Since the 1970s, the powerful football interests have sought to protect their financial interests under the NCAA umbrella by threatening to leave the Association unless they got their way. Given the current and unprecedented weakness of the NCAA and the shift in power from the NCAA national office to the Divisions, why don’t the Power 5 leave the NCAA and start a new association? This episode identifies and discusses five reasons why the Power 5 have strong incentives to stay under the NCAA umbrella.

The format of this episode is a bit unusual. When I initially recorded (November 8th), the NCAA had not released its draft constitution. However, before going live with the episode, the NCAA released its draft constitution. My original episode was a discussion of the composition and purpose of the Constitution Committee and recorded with the assumption that the Committee would not release its work product until November 15th. After reading the draft constitution, I decided that my “set up” episode was relevant. I discuss the composition of the Committee and its purpose. I use a September 10th interview that Bob Gates gave to an NCAA podcast as the launchpad for my analysis. This episode is a predicate for an analysis of the draft constitution.

The NCAA’s vaguely defined “Constitution Committee” is due to announce the terms of its “transformative” overhaul of the NCAA constitution to align NCAA “responsibilities” with NCAA “authorities.” According to NCAA Board of Governors member Bob Gates—the committee chair—the NCAA is in an existential battle for “relevance” as a national regulatory authority in college sports. One pathway to national relevance (in addition to the federalization of the NIL marketplace through preemption) is the NCAA infractions and enforcement apparatus. Gates’ alignment theory suggests the importance of the NCAA police state at the national level. There appears to be some internal disagreement on that point. Independent of the NCAA Board of Governors and the Constitutional Committee, the NCAA Division I Board of Directors recently announced the formation of a “Transformation Committee”—with similarly vague objectives. Both committees are comprised of NCAA/Power 5 insiders and adhere to big-time college sports’ code of omerta. The family feud appears to pit the interests of the haves (Power 5) and have nots (lower-level Division I and all of Divisions II and III) under the NCAA umbrella. At the heart of the conflict is the future of the NCAA national office administrative state. By aligning its interests with the direct beneficiaries of March Madness money in Divisions II and III, the NCAA seeks an insurance policy to justify its national office bureaucracy supported solely by the CBS/Turner March Madness contract. The plot thickened on November 2 when Tennessee House member David Kustoff introduced the “NCAA Accountability Act” in Congress, substantially limiting the NCAA’s infractions and enforcement authority and jurisdiction. This episode sets the table to analyze the evolving behind-the-scenes skirmish between the NCAA national office and Power 5 football interests.

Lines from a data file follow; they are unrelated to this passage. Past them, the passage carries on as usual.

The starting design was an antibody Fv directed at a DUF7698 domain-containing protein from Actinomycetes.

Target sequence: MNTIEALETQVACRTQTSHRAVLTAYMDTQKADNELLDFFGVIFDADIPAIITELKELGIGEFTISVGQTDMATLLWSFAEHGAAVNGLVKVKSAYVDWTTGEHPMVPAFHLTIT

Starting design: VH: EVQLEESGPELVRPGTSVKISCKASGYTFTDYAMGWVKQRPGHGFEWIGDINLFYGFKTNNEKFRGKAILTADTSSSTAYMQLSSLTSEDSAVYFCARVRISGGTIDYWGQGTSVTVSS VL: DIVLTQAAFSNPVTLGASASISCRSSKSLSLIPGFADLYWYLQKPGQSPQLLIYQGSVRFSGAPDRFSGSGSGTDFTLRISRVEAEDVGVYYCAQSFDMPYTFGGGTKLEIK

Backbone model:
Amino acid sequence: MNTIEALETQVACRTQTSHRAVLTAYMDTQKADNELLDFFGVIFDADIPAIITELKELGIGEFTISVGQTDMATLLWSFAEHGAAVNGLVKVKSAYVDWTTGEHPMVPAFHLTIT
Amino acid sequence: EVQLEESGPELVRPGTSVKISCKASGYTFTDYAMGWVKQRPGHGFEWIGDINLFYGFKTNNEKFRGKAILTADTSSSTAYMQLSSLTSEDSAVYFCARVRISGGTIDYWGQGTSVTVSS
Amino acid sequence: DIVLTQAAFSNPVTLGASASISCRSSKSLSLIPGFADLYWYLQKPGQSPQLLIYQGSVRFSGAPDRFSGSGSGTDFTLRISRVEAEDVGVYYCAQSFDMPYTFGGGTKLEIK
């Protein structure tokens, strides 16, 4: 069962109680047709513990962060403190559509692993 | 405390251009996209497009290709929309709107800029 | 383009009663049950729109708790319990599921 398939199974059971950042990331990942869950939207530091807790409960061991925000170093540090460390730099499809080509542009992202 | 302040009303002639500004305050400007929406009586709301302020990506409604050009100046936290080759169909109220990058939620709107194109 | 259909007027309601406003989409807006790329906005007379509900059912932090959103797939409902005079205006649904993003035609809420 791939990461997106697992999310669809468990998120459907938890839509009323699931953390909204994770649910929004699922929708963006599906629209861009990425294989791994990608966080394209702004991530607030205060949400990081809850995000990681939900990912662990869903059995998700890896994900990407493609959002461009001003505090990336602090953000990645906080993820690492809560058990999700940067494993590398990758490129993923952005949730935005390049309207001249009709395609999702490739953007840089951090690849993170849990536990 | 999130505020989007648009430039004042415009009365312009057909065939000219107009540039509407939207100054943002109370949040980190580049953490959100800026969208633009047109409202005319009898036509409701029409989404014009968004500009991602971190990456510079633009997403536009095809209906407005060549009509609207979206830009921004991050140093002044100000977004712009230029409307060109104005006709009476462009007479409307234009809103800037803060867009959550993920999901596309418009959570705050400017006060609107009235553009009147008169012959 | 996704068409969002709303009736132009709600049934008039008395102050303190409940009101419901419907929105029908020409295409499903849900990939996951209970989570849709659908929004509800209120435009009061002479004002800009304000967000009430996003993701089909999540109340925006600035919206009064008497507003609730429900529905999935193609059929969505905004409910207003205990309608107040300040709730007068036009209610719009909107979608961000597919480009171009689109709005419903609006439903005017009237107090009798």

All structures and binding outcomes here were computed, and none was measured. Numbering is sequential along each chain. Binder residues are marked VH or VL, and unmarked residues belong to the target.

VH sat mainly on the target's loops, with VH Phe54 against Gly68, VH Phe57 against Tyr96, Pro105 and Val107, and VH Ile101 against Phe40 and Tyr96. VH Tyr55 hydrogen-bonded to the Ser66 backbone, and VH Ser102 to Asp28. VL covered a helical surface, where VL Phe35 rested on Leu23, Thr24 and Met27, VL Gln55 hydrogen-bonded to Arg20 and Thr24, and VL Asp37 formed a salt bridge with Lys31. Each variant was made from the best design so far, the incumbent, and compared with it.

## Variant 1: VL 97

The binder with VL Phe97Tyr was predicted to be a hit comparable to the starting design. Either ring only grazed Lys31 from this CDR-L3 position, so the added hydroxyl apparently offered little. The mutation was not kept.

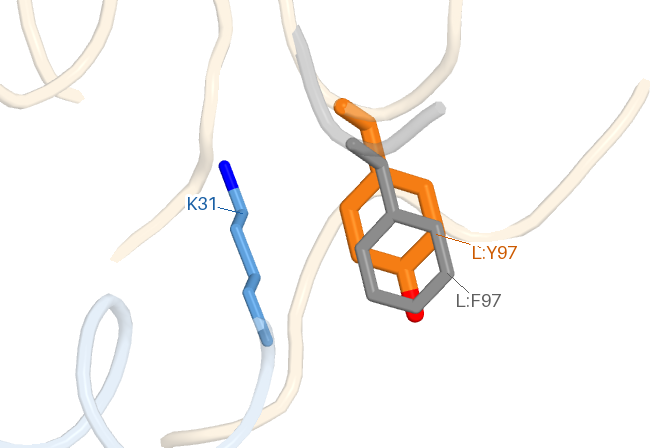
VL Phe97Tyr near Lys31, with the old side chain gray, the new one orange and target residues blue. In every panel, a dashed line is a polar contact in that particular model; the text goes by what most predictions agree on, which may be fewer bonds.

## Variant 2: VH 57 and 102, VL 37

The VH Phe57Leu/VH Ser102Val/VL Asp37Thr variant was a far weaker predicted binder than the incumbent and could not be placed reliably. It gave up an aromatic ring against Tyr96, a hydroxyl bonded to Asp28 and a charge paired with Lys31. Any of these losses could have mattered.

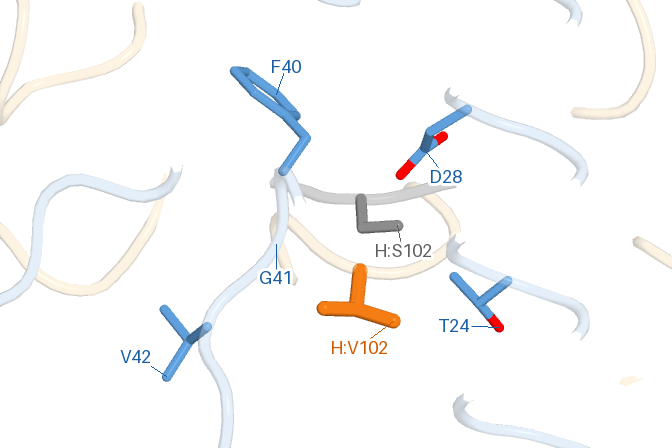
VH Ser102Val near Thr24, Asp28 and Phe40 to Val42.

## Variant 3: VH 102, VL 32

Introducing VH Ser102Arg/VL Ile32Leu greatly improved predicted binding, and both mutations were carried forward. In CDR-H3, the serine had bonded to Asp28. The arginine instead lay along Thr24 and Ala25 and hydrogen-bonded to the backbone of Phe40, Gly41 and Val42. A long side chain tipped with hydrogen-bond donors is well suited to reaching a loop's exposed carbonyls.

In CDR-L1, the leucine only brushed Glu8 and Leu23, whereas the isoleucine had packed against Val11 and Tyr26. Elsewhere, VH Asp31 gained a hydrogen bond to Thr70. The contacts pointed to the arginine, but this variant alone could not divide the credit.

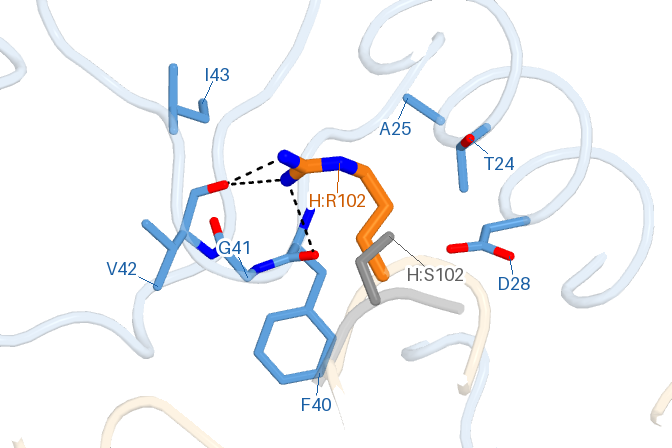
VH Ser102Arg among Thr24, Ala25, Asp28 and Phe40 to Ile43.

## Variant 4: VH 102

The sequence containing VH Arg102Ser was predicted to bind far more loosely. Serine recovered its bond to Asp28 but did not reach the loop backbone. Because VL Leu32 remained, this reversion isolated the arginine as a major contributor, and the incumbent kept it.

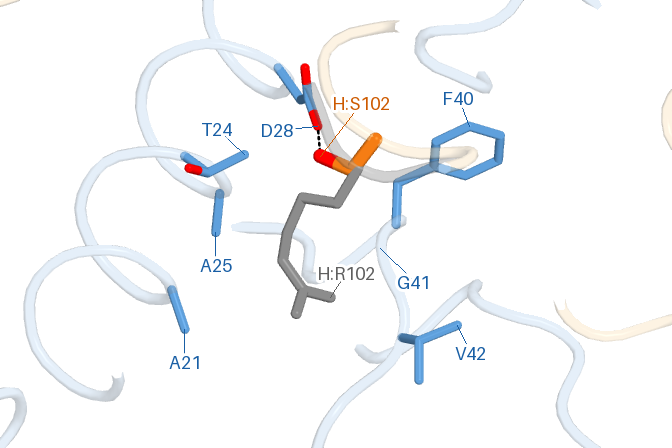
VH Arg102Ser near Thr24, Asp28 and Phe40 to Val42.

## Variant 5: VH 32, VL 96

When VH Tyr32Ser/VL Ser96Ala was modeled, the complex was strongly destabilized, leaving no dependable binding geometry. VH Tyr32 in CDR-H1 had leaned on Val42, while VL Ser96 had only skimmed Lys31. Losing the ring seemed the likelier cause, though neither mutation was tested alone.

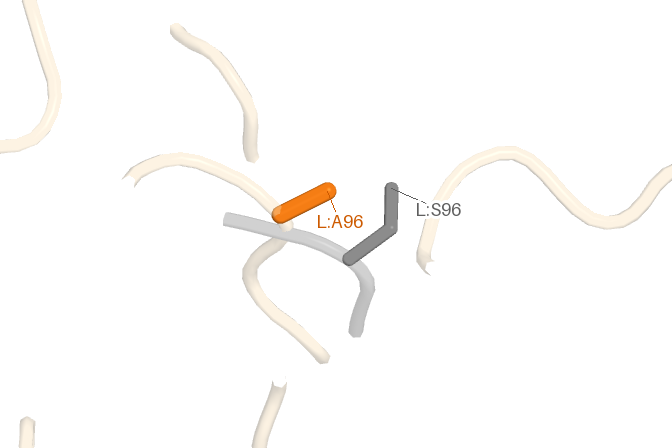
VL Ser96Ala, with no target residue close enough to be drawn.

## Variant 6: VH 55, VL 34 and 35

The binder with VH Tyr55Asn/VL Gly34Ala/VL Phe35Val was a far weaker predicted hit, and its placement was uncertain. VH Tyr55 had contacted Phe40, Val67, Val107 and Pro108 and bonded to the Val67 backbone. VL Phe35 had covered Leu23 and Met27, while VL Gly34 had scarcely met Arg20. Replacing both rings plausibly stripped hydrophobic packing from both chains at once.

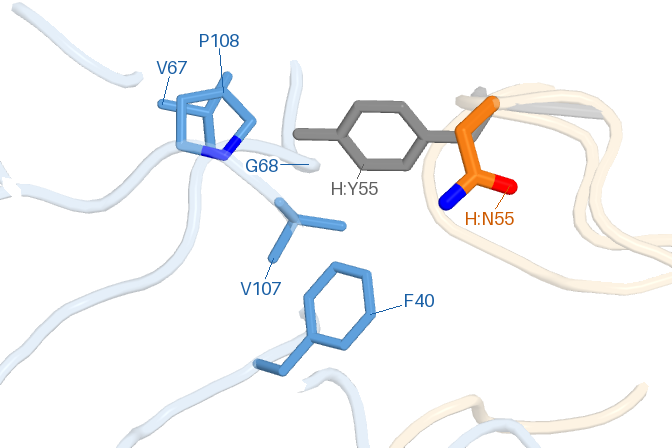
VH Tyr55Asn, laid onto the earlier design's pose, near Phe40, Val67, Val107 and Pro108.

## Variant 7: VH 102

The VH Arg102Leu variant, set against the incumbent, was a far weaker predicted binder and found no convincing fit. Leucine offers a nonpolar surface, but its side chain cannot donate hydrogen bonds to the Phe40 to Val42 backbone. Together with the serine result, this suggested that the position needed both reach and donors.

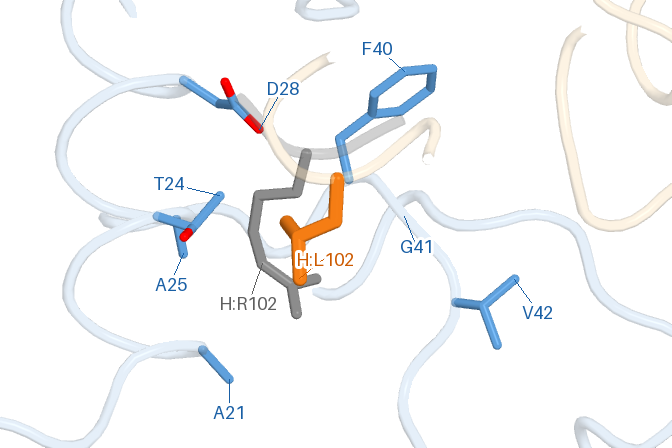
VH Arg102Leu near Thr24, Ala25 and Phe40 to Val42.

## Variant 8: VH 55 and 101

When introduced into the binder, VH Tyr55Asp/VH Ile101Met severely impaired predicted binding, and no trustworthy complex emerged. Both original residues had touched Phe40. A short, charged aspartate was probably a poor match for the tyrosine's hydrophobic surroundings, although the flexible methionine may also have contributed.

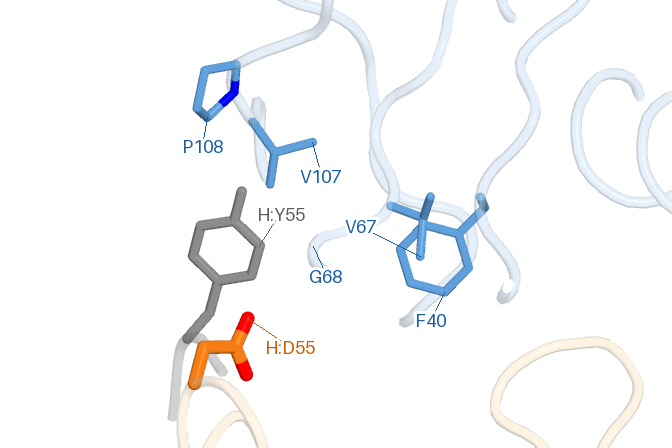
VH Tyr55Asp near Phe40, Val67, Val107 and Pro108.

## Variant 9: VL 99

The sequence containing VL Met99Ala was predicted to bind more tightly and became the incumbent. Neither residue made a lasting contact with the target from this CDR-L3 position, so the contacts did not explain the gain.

On September 30th, 2021, Mark Emmert made his fourth appearance in Congress over twenty months to plead for federal protections and immunities to protect the NCAA from itself. Like the high-powered NCAA lobbyists that orchestrated the hearing, Emmert knew no shame in pumping propaganda that should now be irrelevant. In late 2019 and throughout 2020, the NCAA’s built its Senate campaign around obtaining complete antitrust immunity, the nullification of any state law or regulation that overrode NCAA’s amateurism-based compensation limits. The NCAA pitched these extraordinary federal protections and immunities as essential preconditions to the existence of any name, image, and likeness opportunities for athletes. Using decades-old scare tactics, the NCAA predicted that if state NIL laws went into effect on July 1st, 2021, then college sports would be brought to a fatal collapse. With the nascent NIL market taking shape, the NCAA is desperate to slow or reverse market momentum. This episode analyzes the NCAA’s motives in its re-engagement with Congress and discusses the testimony of four witnesses.